Each form of muscular dystrophy is caused by an error in a specific gene associated with muscle function; however, specific disorders within this group vary in many ways. The muscles involved are different from one disorder to another. The severity of the symptoms, the age at which the symptoms appear, how fast the symptoms progress, and what pattern of inheritance the disorder follows, are all factors which differ among the various forms of muscular dystrophy. Even within a specific disorder, several individuals with the same disorder may experience the disorder and its symptoms quite differently.
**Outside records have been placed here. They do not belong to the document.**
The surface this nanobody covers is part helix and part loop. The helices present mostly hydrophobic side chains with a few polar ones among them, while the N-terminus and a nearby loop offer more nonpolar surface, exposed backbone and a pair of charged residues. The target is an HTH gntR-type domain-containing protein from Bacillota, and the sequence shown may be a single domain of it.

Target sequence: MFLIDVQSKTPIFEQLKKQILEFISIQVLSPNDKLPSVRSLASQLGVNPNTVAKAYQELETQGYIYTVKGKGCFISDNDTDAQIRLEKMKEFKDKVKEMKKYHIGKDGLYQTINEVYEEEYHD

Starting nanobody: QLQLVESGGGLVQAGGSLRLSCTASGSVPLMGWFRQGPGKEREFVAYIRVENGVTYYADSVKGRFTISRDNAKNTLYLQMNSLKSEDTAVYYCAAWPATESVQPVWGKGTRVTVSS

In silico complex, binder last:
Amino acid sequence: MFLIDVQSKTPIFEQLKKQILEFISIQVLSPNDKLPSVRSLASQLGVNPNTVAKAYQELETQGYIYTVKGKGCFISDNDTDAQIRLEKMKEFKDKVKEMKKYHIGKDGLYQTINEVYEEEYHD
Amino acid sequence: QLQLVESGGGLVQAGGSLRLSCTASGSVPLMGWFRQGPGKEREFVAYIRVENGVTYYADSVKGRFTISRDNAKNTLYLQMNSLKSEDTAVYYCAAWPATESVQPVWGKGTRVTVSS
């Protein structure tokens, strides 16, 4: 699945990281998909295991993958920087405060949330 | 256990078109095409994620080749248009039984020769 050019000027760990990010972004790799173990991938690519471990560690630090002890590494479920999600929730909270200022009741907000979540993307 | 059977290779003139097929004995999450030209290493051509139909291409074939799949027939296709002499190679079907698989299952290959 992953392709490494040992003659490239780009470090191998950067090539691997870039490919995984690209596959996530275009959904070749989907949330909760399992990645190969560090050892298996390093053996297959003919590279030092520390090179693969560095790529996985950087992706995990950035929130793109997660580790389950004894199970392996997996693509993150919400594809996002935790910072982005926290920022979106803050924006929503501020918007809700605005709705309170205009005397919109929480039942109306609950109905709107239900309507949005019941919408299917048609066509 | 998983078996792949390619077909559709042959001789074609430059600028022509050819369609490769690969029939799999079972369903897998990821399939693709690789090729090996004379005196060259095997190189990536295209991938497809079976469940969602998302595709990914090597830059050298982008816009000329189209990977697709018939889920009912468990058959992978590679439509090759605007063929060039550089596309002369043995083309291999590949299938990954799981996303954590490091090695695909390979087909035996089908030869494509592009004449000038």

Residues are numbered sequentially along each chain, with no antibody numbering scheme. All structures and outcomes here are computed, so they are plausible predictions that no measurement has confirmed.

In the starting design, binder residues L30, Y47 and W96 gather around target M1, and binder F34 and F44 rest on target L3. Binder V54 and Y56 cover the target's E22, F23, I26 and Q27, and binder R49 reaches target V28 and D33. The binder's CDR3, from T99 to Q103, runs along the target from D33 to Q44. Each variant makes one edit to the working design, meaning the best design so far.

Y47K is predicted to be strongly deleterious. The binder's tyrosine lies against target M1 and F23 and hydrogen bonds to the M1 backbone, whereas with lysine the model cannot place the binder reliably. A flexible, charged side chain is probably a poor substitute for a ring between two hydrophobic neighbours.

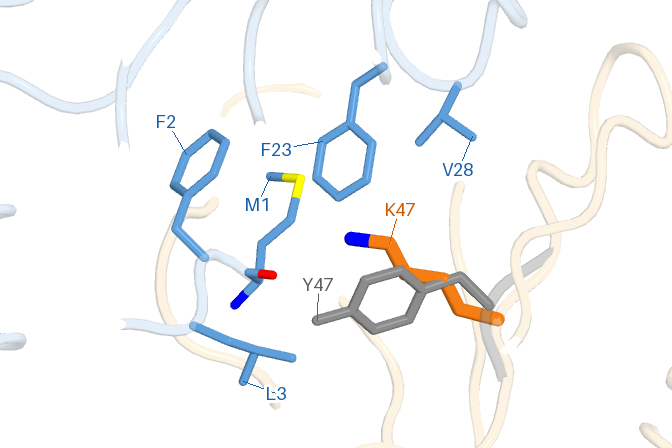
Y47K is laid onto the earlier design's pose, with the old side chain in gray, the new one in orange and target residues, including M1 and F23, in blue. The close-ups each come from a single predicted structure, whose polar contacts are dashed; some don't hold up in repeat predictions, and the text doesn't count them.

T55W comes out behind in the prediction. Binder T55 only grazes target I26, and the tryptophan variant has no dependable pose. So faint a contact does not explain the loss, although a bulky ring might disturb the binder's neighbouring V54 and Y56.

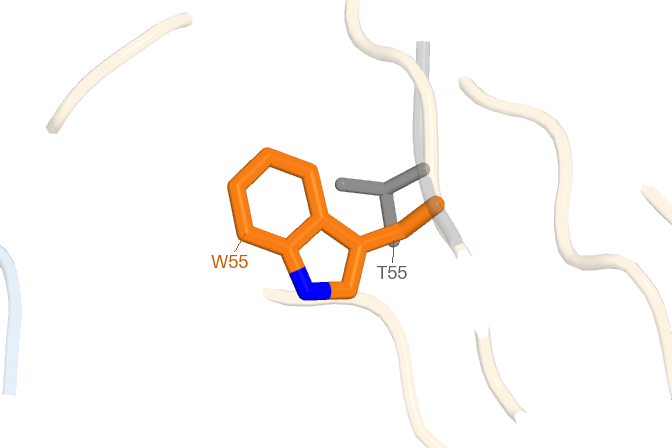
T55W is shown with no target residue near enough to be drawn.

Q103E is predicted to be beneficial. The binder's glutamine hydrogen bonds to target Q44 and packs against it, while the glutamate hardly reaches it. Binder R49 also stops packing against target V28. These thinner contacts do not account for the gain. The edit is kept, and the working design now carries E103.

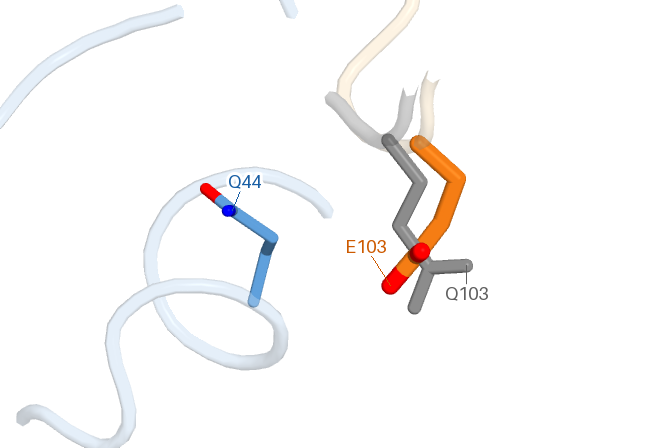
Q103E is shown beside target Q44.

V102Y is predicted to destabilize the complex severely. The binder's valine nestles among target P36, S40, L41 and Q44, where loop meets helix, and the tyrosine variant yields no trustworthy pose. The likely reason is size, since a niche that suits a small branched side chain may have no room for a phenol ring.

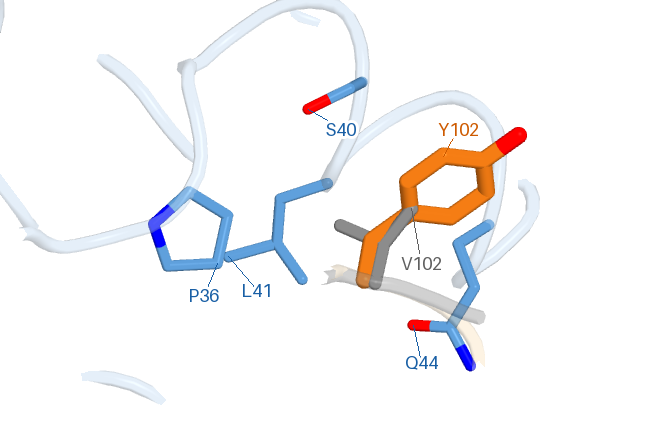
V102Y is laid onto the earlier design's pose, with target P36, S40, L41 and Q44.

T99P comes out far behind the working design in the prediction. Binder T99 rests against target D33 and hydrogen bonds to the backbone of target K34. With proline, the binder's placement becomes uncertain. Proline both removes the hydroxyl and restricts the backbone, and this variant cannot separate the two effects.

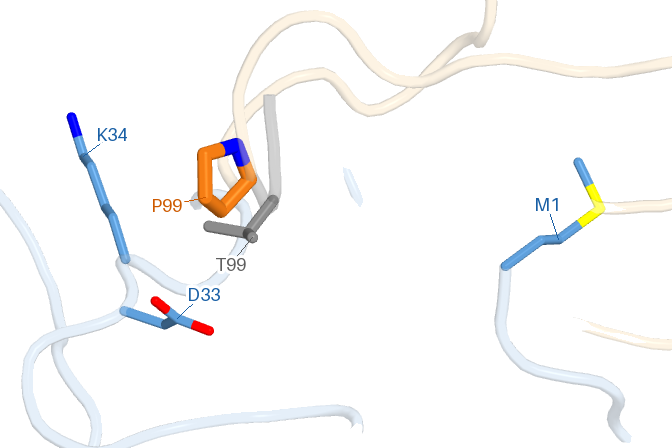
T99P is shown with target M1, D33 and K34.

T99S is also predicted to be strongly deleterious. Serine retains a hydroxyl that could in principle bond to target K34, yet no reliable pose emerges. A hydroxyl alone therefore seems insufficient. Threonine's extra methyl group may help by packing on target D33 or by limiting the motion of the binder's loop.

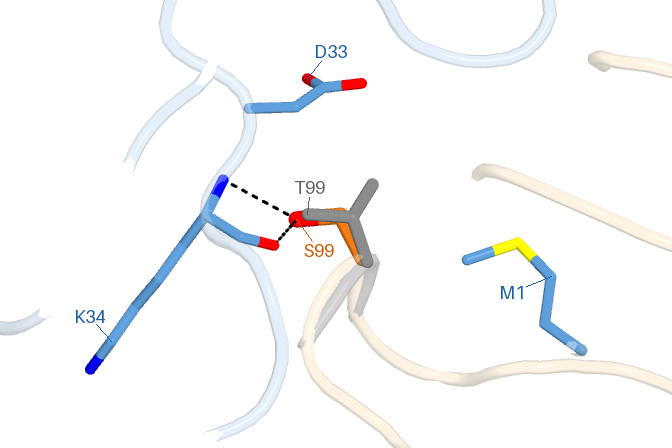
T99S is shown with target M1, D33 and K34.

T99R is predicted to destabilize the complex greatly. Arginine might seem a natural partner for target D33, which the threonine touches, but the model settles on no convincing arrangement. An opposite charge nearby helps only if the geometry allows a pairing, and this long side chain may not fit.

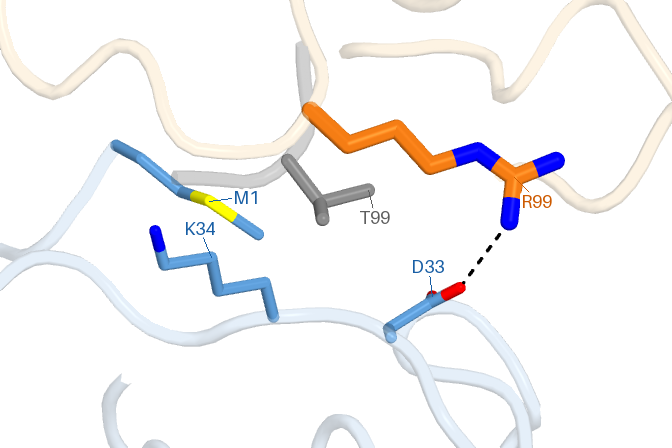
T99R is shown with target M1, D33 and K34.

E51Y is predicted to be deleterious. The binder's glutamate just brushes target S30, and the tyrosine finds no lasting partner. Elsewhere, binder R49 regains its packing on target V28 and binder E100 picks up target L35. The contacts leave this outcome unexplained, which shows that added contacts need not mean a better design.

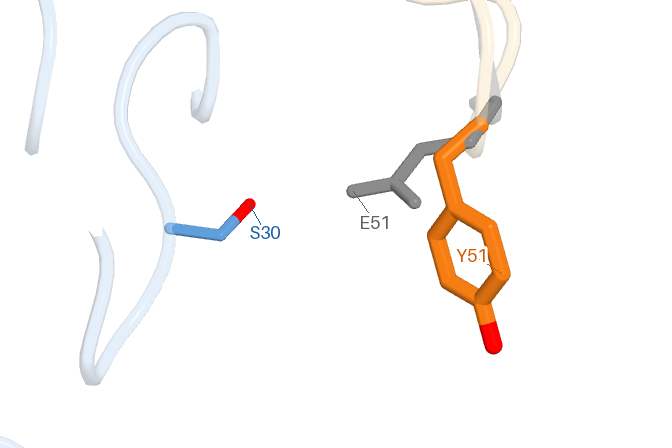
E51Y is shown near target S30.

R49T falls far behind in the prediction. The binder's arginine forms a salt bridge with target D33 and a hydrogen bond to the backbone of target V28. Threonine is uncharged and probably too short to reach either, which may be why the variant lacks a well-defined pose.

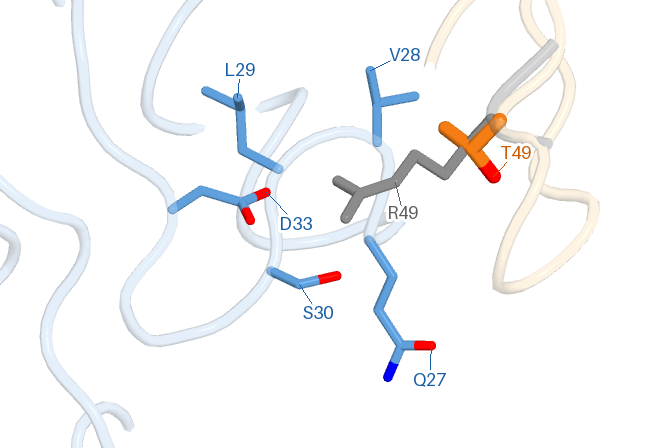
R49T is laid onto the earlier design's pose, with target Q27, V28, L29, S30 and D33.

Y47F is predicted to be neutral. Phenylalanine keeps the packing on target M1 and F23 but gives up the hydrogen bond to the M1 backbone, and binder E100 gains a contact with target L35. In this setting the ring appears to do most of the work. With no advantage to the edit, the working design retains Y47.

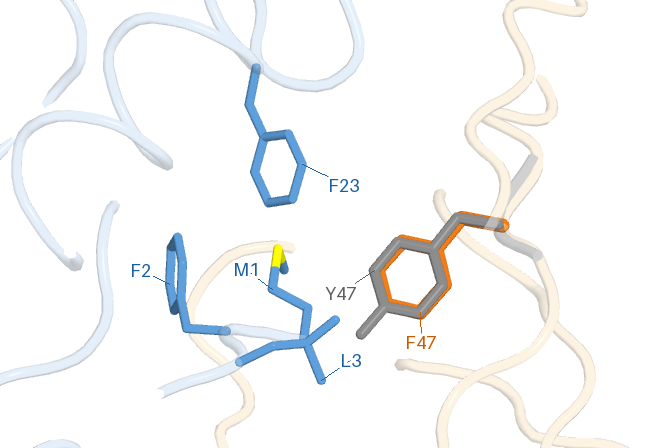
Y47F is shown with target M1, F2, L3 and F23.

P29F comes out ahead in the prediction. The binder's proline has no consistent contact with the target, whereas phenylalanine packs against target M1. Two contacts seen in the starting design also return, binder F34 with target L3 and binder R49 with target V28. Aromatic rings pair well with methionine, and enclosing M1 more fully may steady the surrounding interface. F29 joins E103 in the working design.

Muscular dystrophies are genetic disorders. Forms of muscular dystrophy can be passed on from generation to generation, or they can occur spontaneously in a single individual as the result of a mutation of a particular gene. Contrary to popular belief, muscular dystrophy is not exclusively a childhood disorder - anyone can be affected. While some types of muscular dystrophy are first evident in infancy or early childhood, other types may not appear until later in life.
Over time, persons with neuromuscular disorders may lose the ability to walk, speak, and ultimately breathe. For some individuals, the disorder is fatal. There is currently no cure.